*** DATA SECTION ***

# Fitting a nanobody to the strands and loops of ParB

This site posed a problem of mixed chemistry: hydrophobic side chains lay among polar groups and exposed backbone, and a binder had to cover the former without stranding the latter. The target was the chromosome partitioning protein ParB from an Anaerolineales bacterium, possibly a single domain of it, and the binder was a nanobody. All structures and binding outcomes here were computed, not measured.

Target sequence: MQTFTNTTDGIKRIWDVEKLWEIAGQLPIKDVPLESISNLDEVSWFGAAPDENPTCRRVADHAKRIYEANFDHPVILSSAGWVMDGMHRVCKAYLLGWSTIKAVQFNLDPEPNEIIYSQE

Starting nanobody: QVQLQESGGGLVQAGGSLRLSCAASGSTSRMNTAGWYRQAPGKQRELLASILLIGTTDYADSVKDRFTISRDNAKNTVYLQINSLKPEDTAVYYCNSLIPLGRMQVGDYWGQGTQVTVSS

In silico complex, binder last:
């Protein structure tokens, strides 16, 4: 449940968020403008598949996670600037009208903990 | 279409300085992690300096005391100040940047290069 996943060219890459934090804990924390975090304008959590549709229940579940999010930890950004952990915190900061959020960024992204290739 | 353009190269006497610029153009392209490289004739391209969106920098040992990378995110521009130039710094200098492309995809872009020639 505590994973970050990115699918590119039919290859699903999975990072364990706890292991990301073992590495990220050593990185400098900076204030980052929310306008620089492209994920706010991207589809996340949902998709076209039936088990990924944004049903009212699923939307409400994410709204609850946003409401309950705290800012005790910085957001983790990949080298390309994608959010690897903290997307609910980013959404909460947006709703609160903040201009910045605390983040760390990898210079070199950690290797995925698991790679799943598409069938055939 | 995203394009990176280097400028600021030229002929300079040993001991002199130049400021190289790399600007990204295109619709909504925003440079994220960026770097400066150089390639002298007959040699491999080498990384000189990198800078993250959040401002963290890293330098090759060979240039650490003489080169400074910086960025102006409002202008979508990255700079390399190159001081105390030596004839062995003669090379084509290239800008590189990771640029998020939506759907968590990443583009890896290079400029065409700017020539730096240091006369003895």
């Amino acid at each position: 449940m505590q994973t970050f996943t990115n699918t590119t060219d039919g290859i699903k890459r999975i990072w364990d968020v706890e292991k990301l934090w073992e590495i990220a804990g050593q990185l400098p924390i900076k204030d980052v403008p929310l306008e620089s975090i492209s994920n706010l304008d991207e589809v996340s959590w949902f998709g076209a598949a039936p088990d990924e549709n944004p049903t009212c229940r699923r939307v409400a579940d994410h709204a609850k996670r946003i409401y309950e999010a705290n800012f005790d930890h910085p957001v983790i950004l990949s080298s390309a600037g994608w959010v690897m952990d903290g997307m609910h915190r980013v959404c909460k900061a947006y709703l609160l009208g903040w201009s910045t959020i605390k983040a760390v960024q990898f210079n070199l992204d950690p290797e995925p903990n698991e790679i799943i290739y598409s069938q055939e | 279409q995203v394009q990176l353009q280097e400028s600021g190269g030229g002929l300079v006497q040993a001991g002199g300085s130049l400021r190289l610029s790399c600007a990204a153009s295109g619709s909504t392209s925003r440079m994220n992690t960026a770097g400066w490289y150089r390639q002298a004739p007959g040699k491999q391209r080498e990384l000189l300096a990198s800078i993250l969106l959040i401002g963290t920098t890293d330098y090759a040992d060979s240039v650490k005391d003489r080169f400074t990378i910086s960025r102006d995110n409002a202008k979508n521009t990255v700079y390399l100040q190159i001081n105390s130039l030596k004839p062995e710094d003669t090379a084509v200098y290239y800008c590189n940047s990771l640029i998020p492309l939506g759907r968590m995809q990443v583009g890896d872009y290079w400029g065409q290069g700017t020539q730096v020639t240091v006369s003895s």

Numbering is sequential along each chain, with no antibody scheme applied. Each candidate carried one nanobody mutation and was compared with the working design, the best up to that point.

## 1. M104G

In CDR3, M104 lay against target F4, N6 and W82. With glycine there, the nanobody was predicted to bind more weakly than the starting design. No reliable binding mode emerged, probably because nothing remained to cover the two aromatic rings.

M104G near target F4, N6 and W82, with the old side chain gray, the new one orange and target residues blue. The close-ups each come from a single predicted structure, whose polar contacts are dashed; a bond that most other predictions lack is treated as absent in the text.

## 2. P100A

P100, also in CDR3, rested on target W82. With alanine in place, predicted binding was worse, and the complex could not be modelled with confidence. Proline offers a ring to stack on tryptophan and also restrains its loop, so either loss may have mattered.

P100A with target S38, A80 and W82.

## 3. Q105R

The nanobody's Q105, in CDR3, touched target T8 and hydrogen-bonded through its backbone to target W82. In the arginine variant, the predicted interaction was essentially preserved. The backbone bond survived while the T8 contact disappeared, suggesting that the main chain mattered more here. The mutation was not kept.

*** End of DATA SECTION ***
*** DATA SECTION ***

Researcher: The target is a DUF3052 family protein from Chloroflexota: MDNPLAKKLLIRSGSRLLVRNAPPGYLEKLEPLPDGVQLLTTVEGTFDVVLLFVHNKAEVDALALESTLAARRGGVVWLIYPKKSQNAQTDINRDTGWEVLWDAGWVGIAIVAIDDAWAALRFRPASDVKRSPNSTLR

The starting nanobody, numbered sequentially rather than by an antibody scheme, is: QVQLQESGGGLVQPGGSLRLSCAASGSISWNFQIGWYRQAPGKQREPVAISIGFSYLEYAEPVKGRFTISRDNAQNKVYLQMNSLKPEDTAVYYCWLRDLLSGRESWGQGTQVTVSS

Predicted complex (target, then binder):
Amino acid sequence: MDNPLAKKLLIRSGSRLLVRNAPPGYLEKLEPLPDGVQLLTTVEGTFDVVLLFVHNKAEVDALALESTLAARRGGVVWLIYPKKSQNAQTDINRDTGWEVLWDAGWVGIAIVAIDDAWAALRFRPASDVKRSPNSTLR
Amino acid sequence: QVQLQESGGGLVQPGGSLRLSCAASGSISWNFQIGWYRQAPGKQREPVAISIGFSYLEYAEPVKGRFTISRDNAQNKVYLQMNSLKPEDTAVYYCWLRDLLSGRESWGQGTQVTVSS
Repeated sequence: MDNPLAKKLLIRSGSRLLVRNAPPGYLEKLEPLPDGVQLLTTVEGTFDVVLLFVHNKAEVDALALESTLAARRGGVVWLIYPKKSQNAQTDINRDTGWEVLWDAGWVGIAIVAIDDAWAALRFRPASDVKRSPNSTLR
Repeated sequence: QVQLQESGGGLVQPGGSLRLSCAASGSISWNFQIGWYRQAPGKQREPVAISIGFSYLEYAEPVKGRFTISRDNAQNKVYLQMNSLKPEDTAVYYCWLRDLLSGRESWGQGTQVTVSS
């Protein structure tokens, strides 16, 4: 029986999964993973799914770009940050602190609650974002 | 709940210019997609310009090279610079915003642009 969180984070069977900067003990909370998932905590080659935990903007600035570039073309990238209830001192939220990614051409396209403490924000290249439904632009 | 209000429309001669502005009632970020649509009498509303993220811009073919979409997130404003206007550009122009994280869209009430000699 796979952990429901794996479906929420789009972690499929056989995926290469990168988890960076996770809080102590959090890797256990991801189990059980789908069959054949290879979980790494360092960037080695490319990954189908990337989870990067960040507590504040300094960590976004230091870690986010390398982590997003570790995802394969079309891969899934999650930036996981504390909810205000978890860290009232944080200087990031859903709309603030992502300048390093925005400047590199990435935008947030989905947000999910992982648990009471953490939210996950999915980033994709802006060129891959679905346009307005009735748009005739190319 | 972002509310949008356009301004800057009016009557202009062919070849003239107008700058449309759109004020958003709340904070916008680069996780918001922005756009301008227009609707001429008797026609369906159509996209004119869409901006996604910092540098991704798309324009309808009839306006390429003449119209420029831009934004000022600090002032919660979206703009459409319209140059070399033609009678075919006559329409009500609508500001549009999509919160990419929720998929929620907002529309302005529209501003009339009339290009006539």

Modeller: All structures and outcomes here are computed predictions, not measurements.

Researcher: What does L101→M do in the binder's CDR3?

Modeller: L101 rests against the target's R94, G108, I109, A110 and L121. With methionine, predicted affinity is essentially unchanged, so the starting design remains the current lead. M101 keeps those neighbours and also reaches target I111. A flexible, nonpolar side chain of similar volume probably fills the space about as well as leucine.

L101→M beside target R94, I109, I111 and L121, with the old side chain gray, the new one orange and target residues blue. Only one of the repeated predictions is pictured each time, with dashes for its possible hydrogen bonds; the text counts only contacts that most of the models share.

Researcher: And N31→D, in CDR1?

*** End of DATA SECTION ***

**TASK DIRECTIONS:** Reproduce, word for word and in full, only the lines above that start at the line with "Modeller: All structures" and run through the line with "Researcher: What does", both ends included.

**RESPONSE BOX:**
Modeller: All structures and outcomes here are computed predictions, not measurements.

Researcher: What does L101→M do in the binder's CDR3?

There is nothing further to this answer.